──────── MATERIAL FOR THE TASK ────────

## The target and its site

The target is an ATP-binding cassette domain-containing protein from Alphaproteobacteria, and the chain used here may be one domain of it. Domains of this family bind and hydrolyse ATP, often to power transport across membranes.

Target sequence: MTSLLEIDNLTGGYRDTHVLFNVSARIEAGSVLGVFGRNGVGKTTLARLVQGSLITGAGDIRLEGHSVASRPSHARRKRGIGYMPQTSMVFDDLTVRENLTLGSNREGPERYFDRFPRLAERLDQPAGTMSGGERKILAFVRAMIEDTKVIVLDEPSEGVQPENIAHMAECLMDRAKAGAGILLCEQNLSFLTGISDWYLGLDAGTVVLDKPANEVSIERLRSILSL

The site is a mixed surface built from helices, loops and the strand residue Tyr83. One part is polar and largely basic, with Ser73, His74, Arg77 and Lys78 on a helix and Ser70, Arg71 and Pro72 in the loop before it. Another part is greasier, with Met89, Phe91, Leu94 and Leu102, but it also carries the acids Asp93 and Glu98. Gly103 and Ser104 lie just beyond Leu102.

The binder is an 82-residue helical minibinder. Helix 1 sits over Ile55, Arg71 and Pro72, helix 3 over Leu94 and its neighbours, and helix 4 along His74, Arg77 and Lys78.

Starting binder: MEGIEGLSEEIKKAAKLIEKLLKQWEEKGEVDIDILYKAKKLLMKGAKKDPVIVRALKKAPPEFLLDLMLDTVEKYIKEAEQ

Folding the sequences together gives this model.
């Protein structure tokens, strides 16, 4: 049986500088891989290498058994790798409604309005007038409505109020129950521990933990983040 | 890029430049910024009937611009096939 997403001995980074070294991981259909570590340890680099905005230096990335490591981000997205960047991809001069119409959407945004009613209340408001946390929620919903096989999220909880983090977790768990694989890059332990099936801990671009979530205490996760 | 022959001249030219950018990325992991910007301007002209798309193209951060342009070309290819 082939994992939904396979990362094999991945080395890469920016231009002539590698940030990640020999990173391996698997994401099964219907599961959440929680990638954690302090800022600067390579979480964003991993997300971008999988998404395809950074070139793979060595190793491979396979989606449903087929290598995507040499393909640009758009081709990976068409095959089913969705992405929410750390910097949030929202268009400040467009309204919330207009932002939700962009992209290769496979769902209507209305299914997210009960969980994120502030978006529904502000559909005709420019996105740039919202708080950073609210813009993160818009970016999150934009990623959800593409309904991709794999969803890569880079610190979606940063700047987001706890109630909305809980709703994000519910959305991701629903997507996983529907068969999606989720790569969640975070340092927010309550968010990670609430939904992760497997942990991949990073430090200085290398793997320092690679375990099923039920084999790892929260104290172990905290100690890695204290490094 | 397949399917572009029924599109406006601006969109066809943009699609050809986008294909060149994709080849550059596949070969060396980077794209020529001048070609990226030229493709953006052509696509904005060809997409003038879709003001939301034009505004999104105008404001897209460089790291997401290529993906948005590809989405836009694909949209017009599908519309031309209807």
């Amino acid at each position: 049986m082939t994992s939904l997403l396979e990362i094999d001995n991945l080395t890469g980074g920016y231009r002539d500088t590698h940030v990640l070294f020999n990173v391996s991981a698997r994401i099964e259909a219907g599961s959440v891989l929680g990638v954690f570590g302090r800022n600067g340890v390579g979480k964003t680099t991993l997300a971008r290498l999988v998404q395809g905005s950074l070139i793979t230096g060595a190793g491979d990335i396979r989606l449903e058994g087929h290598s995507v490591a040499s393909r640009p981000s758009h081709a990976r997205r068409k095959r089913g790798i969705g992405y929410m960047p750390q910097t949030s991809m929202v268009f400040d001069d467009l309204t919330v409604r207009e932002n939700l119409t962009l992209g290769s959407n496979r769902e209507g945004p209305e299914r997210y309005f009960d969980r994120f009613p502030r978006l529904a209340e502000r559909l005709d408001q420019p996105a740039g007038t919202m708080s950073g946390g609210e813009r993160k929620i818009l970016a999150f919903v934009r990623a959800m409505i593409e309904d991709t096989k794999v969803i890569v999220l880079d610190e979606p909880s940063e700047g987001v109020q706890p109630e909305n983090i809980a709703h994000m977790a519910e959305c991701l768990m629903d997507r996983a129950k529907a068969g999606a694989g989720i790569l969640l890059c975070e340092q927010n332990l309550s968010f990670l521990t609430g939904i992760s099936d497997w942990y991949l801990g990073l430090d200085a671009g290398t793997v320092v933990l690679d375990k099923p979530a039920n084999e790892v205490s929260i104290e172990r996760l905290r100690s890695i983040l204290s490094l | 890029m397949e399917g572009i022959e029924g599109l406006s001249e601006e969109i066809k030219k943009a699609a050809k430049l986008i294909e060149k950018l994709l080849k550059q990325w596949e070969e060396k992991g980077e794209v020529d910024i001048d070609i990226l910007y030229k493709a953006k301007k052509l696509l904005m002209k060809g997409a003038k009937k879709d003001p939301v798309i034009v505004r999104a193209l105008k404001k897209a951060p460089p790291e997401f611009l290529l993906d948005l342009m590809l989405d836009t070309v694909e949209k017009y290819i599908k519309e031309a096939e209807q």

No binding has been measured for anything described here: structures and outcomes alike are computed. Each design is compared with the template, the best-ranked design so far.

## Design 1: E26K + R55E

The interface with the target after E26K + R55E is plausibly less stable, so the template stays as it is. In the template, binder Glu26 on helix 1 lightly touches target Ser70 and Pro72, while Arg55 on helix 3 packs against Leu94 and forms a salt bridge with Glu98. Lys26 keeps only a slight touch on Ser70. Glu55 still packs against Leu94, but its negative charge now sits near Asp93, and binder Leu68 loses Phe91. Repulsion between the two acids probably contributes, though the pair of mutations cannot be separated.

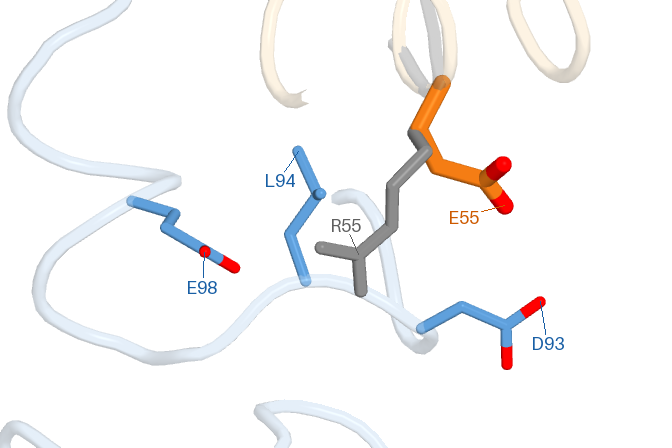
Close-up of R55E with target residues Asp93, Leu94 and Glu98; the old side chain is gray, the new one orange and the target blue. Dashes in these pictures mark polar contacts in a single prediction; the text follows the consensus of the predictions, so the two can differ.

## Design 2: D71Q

────────

» WORK ORDER: The word to find is "here". Copy every line of the records that holds it.

» EXERCISE RESPONSE:
The target is an ATP-binding cassette domain-containing protein from Alphaproteobacteria, and the chain used here may be one domain of it. Domains of this family bind and hydrolyse ATP, often to power transport across membranes.
No binding has been measured for anything described here: structures and outcomes alike are computed. Each design is compared with the template, the best-ranked design so far.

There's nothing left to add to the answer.